Dodaje, że "świat sędziowski jest chory". Gdy piłkarz zaprzepaści szansę na gola, ma szansę wytłumaczyć się z tego w rozmowie z mediami. Sędzia nie może się bronić. Nie broni go też federacja.
Sędzia przyjeżdża na zgrupowanie przed dużym turniejem i pierwsze, co słyszy to: "Masz zamknąć mordę, żadnego gadania z mediami". Przecież to chore - grzmi van der Ende, który zdradza również, że przed laty usłyszał od prezydenta FIFA Seppa Blattera, że "w futbolu najważniejsza jest polityka".
Były sędzia chwali Marciniaka
Marciniak to prawdziwy Rzymianin - mówi Mario van der Ende w rozmowie z "Przeglądem Sportowym Onet". - Jak widzę Marciniaka, to przychodzi mi do głowy Imperium Rzymskie i wychodzący na środek Koloseum gladiator. Gladiatorzy walczyli o życie, ale ci najlepsi wkraczali na arenę wyprostowani, pewni siebie, z naprężonymi mięśniami i uśmiechem. Taki musi być człowiek, który sędziuje najważniejsze mecze świata. Taki jest Marciniak. Jego można wysłać na wojnę - przekonuje.
Były sędzia mówi że, Marciniak nie popełnił żadnego błędu w dwóch prowadzonych spotkaniach na Euro. Przekonuje, że zbudował pewność siebie, formę fizyczną i posiada ogromne doświadczenie.

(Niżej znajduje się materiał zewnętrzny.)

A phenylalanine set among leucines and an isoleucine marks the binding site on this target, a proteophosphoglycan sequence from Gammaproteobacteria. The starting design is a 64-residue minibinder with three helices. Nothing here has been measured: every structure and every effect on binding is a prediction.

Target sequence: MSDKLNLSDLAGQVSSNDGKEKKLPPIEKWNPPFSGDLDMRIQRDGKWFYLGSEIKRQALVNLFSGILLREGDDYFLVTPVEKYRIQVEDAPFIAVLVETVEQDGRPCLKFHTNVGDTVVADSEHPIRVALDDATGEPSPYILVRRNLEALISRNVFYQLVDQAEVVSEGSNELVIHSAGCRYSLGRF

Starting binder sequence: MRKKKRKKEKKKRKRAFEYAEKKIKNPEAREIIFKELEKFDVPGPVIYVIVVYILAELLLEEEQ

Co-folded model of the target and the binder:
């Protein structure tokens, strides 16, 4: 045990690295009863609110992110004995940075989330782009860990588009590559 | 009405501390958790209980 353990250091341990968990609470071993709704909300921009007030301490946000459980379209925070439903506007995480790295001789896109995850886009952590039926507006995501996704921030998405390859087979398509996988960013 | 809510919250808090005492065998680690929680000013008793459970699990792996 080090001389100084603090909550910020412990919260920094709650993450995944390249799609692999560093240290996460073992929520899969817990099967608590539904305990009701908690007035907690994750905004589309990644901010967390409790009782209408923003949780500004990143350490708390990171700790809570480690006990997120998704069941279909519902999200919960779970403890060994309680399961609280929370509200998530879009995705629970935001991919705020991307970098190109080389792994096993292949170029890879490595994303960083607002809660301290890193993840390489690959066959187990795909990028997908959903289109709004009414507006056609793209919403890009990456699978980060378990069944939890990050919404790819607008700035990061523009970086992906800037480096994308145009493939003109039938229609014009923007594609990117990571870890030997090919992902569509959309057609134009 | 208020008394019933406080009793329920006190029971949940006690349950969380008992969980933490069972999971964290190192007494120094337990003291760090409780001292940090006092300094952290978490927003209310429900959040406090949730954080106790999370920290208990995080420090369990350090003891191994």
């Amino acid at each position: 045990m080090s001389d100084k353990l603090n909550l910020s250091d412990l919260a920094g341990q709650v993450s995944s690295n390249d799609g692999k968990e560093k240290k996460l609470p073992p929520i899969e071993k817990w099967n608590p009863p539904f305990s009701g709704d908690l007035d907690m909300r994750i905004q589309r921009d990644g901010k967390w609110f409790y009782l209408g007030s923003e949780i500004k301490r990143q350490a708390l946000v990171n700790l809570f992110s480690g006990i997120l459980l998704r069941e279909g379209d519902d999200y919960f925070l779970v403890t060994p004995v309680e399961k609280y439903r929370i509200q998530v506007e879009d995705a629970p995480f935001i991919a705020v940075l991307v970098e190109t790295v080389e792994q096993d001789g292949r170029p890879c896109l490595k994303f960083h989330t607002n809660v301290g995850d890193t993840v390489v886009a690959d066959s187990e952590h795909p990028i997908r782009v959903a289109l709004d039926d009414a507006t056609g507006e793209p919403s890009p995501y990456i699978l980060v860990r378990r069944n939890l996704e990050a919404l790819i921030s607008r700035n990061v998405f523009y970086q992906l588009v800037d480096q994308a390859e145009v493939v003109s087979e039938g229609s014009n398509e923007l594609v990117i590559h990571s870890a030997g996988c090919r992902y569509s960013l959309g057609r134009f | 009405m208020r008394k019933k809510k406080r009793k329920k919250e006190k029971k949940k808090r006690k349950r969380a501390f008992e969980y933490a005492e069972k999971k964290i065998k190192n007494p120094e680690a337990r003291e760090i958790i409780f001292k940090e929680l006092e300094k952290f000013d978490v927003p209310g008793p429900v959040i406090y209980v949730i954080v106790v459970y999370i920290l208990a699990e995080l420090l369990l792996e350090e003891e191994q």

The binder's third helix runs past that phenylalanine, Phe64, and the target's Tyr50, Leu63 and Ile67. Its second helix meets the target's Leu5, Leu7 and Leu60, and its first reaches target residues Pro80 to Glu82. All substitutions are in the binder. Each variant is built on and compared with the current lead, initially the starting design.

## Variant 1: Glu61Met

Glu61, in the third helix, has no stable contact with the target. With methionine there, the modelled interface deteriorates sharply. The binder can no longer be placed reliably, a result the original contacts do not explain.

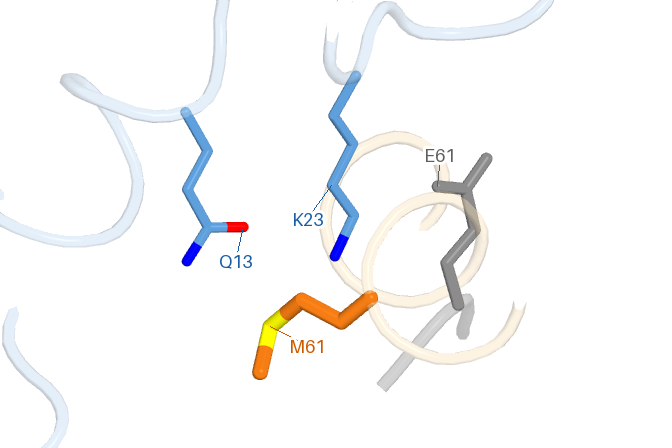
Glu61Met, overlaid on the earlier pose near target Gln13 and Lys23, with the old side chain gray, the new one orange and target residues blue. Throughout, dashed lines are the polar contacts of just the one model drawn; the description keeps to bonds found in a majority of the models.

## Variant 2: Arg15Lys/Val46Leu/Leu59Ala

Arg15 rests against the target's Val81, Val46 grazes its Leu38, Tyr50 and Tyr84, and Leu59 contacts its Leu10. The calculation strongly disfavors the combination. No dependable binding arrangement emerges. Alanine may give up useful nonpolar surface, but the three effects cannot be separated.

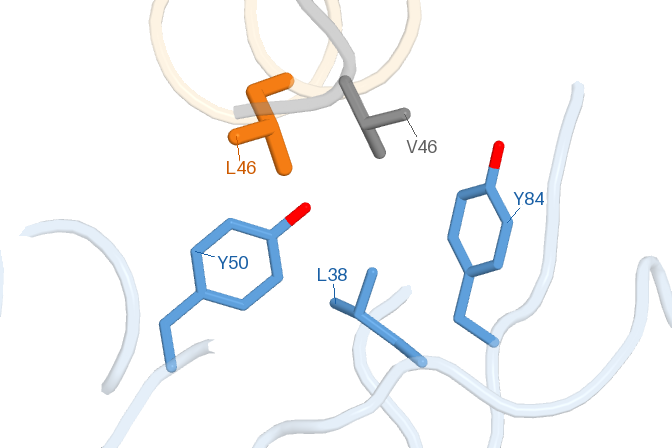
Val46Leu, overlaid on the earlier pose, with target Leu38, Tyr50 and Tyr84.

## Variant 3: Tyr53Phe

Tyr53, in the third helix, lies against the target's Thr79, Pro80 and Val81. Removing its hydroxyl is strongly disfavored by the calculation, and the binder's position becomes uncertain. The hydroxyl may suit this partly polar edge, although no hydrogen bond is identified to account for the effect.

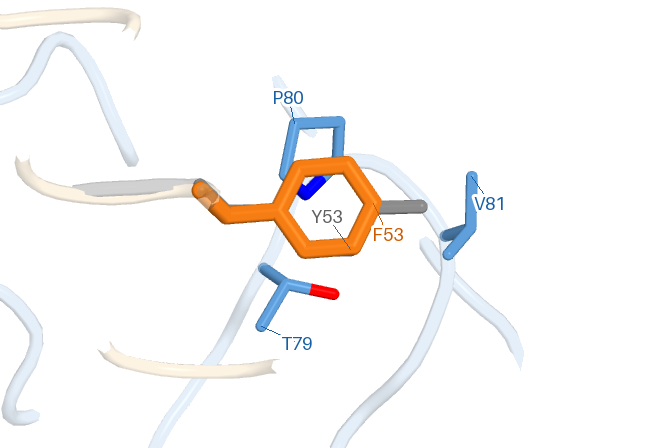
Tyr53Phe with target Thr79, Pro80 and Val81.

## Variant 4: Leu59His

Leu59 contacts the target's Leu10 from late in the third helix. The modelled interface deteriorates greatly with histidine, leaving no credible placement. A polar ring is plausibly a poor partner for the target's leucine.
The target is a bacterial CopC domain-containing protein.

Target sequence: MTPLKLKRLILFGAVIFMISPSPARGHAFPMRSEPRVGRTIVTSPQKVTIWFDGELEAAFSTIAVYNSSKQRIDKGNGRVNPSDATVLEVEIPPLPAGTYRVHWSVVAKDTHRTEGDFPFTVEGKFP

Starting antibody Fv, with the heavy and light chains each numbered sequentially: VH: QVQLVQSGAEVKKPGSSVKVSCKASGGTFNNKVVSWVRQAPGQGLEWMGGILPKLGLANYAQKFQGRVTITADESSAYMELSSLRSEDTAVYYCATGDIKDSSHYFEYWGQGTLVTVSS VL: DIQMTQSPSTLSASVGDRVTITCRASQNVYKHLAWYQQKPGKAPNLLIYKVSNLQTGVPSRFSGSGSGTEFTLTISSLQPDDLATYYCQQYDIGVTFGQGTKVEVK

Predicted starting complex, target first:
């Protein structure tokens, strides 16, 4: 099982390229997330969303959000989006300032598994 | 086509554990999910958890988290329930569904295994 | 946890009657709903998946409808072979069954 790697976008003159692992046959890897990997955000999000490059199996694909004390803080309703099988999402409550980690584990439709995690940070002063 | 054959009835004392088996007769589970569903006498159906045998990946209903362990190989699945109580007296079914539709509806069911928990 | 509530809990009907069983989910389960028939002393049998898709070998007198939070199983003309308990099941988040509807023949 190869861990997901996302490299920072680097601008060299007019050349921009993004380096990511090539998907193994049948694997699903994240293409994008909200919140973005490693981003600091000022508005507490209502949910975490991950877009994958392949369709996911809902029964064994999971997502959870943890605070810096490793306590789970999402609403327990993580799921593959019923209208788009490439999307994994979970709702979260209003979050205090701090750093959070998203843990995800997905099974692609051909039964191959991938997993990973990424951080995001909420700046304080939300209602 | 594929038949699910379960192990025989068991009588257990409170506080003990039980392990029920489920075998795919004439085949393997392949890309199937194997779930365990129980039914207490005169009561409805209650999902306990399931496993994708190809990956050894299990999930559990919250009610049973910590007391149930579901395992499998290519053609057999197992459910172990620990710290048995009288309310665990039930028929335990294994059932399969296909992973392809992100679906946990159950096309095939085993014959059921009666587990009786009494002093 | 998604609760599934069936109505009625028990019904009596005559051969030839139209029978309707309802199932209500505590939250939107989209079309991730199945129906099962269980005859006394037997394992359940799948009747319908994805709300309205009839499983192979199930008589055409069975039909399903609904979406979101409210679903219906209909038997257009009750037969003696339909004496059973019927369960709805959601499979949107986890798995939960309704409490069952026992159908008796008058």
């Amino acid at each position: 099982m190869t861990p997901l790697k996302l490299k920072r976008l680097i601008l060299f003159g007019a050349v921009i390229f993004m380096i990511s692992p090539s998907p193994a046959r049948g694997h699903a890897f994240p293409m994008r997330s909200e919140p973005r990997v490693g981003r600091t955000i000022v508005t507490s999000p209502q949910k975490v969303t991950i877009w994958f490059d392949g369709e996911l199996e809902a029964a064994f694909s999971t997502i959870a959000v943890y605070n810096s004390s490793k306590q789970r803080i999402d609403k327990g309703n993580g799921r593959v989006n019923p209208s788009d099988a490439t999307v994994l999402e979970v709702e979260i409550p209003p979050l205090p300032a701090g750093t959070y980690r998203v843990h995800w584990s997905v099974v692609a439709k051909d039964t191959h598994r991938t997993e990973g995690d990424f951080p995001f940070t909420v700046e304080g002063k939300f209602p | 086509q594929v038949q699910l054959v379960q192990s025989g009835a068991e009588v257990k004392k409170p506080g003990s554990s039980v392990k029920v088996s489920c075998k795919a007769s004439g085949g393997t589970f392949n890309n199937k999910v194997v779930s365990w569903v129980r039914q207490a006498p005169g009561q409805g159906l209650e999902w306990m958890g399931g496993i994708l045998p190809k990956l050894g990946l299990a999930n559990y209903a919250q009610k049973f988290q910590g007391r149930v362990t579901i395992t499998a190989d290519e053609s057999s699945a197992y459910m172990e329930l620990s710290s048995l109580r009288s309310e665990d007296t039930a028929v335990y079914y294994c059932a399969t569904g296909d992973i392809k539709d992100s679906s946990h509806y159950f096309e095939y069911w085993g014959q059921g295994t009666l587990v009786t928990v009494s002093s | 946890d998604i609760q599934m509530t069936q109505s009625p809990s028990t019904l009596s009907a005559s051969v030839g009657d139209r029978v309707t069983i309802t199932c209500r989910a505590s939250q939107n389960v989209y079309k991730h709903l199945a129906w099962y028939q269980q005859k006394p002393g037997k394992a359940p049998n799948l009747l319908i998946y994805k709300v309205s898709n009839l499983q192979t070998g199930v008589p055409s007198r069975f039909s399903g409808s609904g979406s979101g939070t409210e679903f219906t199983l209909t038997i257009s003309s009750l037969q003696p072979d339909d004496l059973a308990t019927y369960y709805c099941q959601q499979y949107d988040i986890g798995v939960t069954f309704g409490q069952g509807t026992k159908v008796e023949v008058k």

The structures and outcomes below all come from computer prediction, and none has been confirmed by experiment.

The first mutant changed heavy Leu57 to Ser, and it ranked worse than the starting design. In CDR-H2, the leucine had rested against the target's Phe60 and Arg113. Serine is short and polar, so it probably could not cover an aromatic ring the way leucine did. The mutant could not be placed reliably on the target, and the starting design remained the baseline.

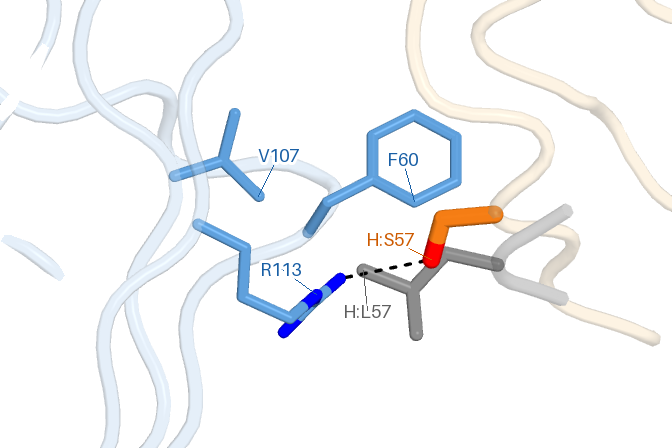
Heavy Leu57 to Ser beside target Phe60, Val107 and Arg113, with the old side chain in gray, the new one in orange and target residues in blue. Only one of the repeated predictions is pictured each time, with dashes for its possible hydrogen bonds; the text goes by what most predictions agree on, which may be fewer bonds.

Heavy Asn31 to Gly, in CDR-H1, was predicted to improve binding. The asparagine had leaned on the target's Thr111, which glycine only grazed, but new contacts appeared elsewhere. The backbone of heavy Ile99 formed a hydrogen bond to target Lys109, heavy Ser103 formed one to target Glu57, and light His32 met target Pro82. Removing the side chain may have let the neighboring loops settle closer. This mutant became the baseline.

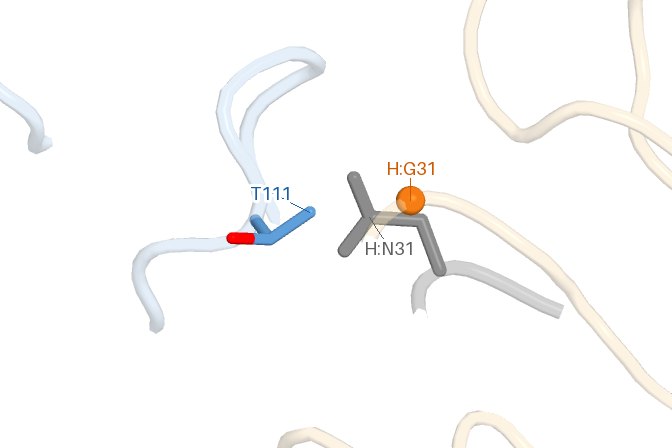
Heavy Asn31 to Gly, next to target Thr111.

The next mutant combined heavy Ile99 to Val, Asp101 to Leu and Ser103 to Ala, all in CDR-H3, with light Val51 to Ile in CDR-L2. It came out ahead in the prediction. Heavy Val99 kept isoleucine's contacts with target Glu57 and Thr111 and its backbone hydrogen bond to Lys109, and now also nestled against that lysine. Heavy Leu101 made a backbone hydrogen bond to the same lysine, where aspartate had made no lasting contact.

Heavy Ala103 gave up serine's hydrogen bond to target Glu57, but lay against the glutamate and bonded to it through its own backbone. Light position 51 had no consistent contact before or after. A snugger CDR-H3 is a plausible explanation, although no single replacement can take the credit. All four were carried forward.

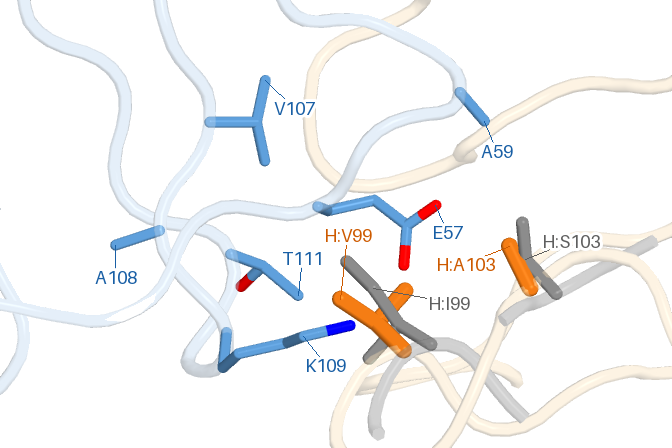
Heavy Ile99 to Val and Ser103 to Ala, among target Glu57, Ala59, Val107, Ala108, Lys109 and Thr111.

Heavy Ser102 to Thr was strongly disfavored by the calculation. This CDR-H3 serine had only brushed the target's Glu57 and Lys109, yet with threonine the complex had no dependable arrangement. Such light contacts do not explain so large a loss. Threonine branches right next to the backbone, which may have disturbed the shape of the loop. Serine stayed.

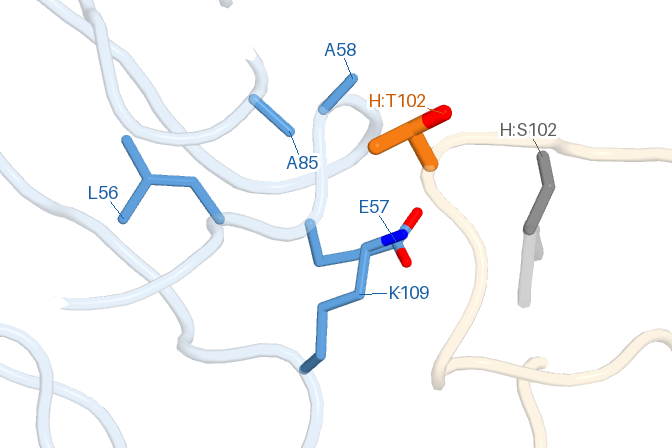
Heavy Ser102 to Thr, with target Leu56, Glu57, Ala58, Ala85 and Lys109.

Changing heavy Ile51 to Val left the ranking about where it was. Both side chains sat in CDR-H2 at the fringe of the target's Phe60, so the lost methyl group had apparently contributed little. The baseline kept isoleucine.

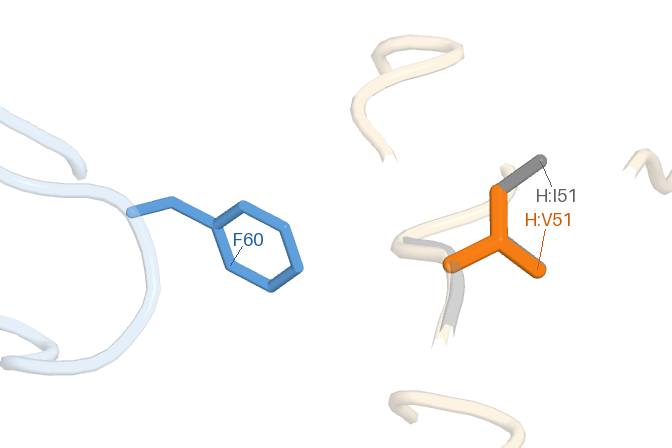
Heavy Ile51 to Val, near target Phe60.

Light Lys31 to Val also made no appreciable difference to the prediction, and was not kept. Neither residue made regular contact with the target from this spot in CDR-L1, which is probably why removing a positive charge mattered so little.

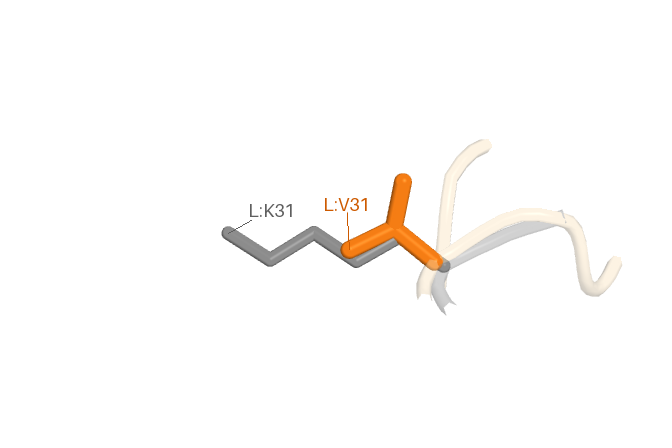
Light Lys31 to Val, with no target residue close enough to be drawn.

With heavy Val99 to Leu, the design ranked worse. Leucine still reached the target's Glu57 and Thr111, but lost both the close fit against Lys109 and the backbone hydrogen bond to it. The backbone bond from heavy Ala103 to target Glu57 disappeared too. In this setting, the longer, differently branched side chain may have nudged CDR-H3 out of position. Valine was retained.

Marciniak jest ceniony przez najlepszych piłkarzy. Wiedzą, że pozwoli im decydować o losach spotkania, że nie wepchnie się na pierwszy plan. Szanują jego pewność siebie. W szatni przed meczem nikt na pewno nie mówi: wskoczmy na Marciniaka, próbujmy go ustawić. Wiedzą, że się nie da - mówi Mario van der Ende.
Mario van der Ende przekonuje, że na Euro zaproszono 19 zespołów sędziowskich, ale połowy w ogóle nie powinno być na turnieju. - Hiszpan Manzano, Rumun Kovacs, kilku innych. Nie dorośli do poziomu tego turnieju. Tylko trzeba było spełnić jakieś tam obietnice. Sędziowie z Rumunii, Szwecji, Słowacji nie pracują na co dzień z VAR-em. Nie mają go w lidze. Nie umieją. Uczą się w najważniejszym turnieju na kontynencie - mówi Holender.
Sędziowskie struktury nadal działają jak 60 lat temu. Albo się z tego wyrwiemy, zmienimy mentalność, zaczniemy tłumaczyć swoje decyzje, albo dalej będziemy jak jakaś dziwna sekta, w której trzeba trzymać mordę na kłódkę - kończy.